┌─ MATERIAL SUPPLIED

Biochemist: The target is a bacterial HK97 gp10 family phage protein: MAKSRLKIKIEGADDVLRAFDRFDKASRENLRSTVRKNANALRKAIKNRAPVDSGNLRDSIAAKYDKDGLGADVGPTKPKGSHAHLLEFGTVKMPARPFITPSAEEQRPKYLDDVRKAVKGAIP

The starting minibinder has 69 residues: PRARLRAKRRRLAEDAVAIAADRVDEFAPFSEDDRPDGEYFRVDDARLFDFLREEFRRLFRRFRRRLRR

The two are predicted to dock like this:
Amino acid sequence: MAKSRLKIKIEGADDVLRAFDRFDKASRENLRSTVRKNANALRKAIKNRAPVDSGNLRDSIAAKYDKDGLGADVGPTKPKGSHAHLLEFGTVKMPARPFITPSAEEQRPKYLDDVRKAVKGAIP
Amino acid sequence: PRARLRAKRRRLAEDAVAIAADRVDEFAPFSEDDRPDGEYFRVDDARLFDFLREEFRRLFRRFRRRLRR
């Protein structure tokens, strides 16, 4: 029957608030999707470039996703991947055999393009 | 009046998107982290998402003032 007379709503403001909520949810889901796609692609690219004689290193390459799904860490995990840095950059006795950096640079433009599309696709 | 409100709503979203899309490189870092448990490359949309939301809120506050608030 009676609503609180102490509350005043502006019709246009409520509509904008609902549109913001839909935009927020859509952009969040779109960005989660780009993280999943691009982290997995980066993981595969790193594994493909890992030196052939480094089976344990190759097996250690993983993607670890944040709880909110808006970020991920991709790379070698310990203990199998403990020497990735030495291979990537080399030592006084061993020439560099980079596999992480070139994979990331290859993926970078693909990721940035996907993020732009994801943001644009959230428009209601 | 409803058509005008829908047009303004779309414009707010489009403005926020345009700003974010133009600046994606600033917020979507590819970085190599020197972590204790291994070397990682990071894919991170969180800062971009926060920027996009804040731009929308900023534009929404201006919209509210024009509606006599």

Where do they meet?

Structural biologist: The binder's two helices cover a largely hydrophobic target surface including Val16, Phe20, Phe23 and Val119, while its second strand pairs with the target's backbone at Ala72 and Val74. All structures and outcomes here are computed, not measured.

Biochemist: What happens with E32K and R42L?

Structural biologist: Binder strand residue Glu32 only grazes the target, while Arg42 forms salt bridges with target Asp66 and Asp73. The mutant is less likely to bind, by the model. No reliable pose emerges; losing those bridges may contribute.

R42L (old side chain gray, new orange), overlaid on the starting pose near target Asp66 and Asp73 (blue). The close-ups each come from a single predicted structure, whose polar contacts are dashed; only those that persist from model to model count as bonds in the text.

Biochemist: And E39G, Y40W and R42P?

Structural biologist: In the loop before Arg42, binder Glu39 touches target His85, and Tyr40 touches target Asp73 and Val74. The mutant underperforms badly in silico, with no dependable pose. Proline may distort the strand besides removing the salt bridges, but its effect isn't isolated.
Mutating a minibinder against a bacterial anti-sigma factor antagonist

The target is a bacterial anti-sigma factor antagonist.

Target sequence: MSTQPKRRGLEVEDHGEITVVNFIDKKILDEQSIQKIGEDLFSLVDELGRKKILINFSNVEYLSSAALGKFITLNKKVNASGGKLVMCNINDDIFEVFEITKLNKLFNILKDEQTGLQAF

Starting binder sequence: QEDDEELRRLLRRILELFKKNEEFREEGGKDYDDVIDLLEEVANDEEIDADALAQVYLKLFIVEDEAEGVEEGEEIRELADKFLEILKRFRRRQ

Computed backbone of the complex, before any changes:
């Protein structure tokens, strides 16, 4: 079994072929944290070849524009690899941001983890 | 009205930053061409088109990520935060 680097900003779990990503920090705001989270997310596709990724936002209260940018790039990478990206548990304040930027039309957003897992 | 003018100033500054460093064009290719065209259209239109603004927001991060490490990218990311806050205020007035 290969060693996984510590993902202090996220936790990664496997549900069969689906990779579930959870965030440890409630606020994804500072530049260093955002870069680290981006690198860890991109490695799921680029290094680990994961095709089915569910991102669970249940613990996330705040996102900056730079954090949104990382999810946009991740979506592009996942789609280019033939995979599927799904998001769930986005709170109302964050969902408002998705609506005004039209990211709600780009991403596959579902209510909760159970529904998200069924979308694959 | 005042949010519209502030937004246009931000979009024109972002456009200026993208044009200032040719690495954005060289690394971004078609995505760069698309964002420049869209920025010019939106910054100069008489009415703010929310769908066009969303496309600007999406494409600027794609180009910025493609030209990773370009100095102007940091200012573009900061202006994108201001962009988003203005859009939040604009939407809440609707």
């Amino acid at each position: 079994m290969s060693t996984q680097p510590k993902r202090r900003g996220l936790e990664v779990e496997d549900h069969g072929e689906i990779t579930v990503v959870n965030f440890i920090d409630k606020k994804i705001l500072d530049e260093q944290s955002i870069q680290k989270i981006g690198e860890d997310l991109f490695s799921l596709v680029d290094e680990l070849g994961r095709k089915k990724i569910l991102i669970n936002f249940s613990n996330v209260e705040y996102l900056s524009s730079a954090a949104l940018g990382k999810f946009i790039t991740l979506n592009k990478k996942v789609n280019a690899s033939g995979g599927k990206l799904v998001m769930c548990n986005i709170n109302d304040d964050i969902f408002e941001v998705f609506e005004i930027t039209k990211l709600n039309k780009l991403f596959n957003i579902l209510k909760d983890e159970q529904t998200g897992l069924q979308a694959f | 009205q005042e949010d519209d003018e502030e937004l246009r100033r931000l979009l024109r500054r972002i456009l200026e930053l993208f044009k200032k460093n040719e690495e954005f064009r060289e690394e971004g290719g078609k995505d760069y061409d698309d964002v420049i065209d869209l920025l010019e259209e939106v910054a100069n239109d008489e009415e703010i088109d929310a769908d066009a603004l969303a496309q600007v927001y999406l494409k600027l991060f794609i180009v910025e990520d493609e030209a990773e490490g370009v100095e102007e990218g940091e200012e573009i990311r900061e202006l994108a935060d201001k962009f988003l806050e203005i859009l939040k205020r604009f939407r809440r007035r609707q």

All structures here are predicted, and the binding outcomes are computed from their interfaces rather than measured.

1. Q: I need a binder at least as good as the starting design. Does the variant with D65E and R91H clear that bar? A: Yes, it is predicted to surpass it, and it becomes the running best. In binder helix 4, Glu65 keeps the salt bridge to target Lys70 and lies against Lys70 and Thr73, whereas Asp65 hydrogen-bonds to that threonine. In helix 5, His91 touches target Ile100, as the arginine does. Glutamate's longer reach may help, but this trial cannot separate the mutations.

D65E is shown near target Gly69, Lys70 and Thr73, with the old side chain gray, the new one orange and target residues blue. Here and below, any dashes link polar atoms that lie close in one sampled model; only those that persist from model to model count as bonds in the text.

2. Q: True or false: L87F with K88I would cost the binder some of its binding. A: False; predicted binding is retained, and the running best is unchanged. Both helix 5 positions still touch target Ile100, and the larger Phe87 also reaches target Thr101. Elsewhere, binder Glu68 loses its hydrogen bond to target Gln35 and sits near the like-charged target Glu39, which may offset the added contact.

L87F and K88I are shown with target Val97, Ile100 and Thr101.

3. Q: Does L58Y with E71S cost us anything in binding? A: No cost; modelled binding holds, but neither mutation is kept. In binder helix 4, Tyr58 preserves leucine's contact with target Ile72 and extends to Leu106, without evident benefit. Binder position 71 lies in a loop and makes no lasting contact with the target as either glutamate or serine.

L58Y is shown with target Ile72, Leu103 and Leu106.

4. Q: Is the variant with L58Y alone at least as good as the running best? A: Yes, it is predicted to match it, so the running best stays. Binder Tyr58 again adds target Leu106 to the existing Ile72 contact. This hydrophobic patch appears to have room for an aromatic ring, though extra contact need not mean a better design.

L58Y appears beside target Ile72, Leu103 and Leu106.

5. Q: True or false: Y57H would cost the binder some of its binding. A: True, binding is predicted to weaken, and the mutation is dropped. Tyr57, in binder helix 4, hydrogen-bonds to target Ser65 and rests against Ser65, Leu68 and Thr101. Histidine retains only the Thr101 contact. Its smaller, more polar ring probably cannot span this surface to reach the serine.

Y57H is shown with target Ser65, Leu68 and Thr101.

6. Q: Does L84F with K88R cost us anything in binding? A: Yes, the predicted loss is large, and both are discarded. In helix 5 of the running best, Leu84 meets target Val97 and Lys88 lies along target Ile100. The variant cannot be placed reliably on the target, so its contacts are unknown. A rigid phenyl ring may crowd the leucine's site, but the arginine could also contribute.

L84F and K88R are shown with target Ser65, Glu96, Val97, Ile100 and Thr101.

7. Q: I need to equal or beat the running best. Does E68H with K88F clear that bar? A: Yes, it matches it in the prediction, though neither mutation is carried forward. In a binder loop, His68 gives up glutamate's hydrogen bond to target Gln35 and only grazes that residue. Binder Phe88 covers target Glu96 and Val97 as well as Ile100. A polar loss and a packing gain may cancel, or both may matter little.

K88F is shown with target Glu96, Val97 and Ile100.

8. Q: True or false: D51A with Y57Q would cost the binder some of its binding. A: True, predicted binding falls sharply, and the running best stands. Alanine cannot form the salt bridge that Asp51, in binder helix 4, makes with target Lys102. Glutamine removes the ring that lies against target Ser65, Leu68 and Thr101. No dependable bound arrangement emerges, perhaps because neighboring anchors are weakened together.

└─

-- WORK ITEM --
All lines in the listing above between the line with "R42L (old side" and the line with "Computed backbone of", inclusive, should be set down exactly, and no line outside that range.

-- RESPONSE --
R42L (old side chain gray, new orange), overlaid on the starting pose near target Asp66 and Asp73 (blue). The close-ups each come from a single predicted structure, whose polar contacts are dashed; only those that persist from model to model count as bonds in the text.

Biochemist: And E39G, Y40W and R42P?

Structural biologist: In the loop before Arg42, binder Glu39 touches target His85, and Tyr40 touches target Asp73 and Val74. The mutant underperforms badly in silico, with no dependable pose. Proline may distort the strand besides removing the salt bridges, but its effect isn't isolated.
Mutating a minibinder against a bacterial anti-sigma factor antagonist

The target is a bacterial anti-sigma factor antagonist.

Target sequence: MSTQPKRRGLEVEDHGEITVVNFIDKKILDEQSIQKIGEDLFSLVDELGRKKILINFSNVEYLSSAALGKFITLNKKVNASGGKLVMCNINDDIFEVFEITKLNKLFNILKDEQTGLQAF

Starting binder sequence: QEDDEELRRLLRRILELFKKNEEFREEGGKDYDDVIDLLEEVANDEEIDADALAQVYLKLFIVEDEAEGVEEGEEIRELADKFLEILKRFRRRQ

Computed backbone of the complex, before any changes:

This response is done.